If there’s any silver lining for airline customers in the pandemic, it’s been the hope that airlines would once again become human, and start treating passengers as more than a number on a spreadsheet. There’s already evidence that’s happening, with airlines dropping change fees and other unfriendly policies. But not yet at British Airways.
In the airline’s own inimitable way, British Airways actually making things harder for customers, by changing the number of hours your flight schedule needs to change, to become eligible for a refund.
British Airways Changes Refund Policy
Typically, airlines are very reasonable when a schedule change occurs to your flights. A schedule change is defined as when the airline changes the timing of your flights, after you’ve booked, and it’s totally out of your control.

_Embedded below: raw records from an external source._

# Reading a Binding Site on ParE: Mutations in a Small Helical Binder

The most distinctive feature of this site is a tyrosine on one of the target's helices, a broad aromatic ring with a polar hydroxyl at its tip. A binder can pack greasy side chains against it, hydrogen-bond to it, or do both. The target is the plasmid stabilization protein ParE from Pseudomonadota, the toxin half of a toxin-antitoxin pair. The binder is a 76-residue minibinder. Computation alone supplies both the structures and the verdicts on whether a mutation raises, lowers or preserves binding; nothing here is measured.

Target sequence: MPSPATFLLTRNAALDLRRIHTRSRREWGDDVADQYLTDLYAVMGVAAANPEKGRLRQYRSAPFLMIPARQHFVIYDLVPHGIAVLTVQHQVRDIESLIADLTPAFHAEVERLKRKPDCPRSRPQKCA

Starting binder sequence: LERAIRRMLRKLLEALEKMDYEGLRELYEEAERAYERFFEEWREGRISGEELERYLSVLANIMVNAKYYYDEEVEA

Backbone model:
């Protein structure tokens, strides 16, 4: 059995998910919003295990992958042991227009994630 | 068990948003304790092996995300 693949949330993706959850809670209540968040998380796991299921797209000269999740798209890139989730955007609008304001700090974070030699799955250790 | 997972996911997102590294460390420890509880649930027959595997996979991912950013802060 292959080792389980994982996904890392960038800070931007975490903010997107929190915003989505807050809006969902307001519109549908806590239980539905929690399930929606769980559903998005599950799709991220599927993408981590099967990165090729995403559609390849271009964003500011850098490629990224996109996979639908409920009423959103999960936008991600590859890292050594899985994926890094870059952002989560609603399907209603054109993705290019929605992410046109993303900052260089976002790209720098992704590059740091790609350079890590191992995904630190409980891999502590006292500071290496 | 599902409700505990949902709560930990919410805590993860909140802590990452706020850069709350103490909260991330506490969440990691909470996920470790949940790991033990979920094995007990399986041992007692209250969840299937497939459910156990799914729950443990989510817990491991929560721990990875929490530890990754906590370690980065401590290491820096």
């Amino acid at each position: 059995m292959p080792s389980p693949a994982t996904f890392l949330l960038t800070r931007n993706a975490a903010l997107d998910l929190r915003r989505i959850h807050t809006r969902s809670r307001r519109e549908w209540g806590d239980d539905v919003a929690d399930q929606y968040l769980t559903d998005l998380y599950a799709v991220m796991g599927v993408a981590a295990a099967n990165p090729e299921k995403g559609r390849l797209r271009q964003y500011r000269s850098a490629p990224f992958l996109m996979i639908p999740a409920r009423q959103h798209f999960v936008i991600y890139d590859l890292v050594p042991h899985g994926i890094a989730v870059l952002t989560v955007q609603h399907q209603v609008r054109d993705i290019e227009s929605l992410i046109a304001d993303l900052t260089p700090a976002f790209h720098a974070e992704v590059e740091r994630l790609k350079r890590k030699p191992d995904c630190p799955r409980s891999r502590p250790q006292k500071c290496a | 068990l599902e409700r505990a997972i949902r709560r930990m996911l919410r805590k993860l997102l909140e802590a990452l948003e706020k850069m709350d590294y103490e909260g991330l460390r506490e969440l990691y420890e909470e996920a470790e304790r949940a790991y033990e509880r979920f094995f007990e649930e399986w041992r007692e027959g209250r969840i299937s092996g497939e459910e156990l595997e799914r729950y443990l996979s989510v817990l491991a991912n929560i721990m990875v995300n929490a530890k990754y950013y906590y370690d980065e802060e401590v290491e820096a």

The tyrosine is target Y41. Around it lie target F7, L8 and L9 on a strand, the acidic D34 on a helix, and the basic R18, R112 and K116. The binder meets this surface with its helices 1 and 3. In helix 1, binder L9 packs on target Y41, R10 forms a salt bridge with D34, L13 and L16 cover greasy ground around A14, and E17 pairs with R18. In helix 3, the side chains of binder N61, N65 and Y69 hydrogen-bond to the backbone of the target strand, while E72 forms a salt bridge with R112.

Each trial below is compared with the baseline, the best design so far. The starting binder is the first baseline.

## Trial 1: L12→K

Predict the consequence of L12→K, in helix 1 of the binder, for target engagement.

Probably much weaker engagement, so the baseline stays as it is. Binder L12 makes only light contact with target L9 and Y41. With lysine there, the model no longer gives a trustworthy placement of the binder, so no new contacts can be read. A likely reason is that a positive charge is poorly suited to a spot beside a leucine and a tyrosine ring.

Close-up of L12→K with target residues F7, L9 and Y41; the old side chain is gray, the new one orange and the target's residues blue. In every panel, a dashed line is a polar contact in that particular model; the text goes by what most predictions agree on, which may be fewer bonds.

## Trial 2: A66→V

When this happens, a variety of possibilities open up, from better routings or times, to date changes and more. In a time when many are losing work, and trips may simply no longer be possible due to restrictions, the refund option is also an important one.

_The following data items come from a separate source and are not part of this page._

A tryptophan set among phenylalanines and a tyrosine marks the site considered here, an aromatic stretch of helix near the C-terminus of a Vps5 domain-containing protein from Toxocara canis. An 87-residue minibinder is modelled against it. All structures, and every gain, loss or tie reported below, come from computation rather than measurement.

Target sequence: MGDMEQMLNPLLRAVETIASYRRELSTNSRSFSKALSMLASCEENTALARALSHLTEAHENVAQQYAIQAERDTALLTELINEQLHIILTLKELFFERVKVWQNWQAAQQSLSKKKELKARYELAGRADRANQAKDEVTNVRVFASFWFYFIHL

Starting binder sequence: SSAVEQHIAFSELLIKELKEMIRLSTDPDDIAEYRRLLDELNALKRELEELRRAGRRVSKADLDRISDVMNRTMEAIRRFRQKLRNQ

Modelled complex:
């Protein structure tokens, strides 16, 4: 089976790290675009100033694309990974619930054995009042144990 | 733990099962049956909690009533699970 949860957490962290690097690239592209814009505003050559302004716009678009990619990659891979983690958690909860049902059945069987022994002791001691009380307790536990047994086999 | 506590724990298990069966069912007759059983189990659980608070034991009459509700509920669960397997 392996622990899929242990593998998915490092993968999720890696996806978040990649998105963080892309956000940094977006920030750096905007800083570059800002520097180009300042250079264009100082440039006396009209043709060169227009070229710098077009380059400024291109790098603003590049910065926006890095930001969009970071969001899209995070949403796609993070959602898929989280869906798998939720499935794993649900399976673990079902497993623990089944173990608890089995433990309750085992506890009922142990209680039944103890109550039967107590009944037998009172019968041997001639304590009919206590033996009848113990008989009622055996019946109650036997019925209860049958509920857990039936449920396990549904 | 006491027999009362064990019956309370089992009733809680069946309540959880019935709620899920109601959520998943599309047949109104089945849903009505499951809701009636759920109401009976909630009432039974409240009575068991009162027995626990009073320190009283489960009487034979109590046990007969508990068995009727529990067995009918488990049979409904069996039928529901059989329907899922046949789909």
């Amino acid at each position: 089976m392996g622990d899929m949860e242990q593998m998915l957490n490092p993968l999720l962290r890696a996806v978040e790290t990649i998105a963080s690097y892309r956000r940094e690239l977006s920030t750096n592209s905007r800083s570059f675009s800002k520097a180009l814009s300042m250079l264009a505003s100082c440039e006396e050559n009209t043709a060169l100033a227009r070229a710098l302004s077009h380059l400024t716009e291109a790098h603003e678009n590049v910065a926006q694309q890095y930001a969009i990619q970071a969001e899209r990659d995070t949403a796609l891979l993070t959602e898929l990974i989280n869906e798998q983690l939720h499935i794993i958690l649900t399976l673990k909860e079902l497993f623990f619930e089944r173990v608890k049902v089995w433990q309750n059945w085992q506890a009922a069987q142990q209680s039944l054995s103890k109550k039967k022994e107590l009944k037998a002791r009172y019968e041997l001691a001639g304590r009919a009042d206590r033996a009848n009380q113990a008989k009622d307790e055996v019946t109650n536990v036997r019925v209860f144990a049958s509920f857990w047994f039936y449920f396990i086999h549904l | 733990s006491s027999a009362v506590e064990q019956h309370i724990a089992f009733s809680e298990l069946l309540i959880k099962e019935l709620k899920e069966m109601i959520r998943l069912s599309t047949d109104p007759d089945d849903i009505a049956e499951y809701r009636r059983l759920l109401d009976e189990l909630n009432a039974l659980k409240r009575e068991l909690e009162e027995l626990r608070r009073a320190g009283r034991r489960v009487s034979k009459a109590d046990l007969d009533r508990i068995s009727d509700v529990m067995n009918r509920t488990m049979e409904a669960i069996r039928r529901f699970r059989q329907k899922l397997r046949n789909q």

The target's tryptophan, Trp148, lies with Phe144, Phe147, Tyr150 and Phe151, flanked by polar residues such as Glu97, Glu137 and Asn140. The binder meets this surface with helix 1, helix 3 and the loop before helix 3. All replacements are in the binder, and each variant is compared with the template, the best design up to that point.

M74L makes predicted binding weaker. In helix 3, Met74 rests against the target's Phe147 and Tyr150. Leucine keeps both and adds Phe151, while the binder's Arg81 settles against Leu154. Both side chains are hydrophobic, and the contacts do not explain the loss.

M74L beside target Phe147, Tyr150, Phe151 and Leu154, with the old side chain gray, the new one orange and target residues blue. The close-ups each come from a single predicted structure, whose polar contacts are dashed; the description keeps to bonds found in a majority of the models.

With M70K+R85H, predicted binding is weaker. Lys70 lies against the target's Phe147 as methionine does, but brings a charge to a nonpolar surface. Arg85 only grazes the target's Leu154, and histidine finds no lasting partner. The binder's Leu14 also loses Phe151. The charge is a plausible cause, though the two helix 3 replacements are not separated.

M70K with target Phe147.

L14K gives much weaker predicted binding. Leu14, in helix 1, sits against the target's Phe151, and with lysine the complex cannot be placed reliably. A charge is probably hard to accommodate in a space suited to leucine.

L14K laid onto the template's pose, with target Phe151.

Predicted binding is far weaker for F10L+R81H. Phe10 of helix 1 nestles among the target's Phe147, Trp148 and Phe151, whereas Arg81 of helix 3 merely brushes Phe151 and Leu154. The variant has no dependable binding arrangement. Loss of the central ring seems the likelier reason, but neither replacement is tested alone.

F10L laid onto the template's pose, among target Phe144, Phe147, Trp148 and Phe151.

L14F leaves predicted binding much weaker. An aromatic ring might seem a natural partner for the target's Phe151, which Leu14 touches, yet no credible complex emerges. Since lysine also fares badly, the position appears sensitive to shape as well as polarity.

Prior to this week, British Airways allowed refunds on any flight schedule changes over 2 hours. That’s no longer the case.
In these instances, customers could accept new flights, re-routes or vouchers, but the refund was a distinctly defined and important possibility. For travelers with a meeting schedule, an event to attend or tight connection to another onward journey, two hours could make all the difference, so it all seemed fair.

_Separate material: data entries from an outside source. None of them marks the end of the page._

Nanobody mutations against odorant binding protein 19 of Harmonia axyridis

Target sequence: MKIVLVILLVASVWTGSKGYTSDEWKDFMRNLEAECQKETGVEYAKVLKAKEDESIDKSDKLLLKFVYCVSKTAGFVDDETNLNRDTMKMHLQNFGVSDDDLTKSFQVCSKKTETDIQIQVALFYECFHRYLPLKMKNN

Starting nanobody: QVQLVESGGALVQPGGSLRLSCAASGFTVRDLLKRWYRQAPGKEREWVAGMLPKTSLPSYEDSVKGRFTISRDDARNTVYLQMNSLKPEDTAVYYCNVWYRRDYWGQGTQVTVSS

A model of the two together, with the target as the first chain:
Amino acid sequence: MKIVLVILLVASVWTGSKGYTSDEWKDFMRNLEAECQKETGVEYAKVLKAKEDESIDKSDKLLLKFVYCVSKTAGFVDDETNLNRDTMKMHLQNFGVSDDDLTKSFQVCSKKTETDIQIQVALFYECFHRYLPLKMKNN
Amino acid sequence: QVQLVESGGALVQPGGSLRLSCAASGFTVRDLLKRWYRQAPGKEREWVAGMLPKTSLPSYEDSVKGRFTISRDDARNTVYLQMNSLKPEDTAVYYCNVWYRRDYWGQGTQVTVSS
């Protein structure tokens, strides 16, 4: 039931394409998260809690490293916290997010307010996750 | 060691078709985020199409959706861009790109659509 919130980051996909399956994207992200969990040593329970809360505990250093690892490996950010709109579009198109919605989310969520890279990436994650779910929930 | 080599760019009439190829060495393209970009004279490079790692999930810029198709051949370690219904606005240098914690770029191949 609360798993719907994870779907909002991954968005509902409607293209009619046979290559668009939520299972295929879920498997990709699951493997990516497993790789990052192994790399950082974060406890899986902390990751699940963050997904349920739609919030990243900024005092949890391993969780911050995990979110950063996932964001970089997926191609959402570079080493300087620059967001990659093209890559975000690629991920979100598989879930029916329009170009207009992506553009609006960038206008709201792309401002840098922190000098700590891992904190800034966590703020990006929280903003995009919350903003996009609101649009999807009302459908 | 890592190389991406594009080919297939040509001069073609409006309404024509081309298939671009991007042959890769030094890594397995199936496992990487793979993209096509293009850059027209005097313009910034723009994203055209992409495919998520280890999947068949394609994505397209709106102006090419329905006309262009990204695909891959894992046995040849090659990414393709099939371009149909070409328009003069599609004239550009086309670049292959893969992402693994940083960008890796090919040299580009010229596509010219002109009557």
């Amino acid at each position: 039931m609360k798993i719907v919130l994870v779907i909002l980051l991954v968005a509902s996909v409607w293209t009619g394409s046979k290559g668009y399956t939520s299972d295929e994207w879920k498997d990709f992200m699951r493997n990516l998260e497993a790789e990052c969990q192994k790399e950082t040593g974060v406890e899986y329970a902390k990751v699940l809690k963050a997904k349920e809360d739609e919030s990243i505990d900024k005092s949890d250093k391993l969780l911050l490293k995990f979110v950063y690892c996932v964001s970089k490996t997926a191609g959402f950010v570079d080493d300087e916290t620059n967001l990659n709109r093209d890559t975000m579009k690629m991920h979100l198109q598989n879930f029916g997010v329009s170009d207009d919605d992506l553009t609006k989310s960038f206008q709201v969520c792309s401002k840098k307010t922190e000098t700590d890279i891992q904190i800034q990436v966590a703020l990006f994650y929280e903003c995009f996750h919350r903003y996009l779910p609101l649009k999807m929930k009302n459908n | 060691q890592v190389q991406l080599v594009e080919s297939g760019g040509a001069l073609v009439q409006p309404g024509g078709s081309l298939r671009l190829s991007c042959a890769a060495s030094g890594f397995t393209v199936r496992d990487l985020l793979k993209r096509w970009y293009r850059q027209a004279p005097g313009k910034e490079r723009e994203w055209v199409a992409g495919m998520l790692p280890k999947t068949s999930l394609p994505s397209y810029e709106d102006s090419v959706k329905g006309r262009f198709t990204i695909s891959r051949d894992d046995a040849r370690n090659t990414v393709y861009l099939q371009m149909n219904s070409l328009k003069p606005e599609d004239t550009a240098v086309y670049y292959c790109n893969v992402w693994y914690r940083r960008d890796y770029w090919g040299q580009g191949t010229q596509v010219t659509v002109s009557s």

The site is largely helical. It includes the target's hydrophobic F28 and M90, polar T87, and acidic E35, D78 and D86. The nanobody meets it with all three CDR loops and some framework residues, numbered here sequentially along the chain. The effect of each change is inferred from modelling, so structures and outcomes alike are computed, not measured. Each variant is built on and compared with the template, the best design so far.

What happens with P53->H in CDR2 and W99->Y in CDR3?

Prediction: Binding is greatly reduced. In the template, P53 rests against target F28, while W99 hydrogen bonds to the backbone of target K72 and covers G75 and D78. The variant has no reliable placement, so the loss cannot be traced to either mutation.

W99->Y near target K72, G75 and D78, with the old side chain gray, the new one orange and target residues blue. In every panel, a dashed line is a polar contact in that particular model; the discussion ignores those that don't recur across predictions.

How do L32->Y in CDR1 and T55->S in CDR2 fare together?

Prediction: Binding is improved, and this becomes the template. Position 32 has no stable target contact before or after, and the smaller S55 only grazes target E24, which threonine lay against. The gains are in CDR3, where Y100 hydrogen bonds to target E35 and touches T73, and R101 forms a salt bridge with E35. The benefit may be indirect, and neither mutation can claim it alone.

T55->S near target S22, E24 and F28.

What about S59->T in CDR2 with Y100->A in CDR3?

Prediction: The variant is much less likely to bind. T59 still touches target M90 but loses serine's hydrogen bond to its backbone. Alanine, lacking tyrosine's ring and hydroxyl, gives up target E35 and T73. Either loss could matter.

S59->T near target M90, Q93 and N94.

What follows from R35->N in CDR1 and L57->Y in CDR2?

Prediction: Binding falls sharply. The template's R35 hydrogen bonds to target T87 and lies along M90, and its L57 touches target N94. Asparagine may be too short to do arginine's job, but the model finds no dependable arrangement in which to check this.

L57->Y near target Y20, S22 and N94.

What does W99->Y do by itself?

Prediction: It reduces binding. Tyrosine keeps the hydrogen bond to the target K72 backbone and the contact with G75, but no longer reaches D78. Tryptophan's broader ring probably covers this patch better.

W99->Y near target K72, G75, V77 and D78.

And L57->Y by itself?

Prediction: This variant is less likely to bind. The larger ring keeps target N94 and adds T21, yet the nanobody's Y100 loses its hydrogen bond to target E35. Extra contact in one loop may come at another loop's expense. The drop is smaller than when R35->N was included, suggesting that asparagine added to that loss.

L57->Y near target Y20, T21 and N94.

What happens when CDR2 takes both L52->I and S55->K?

Now, British Airways has amended its internal schedule change refund policy, and the airline is allowed to tinker with your itinerary by up to 4 hours, before agents would be allowed to issue you a refund. Your 10PM London departure could become a 1:59AM departure and there’s no refund for you.
Option 3 – Full or Part Refund (available when schedule change is more than 240 minutes from the original departure time)British Airways New Rebooking Policy
You can view the full suite of changes here, at British Airways. Airline schedule changes become a legal matter of refund right at 6 hours, but airlines have historically offered more generous policies in hopes of keeping customers happy, and earning repeat business, hence the previous 2 hour mark.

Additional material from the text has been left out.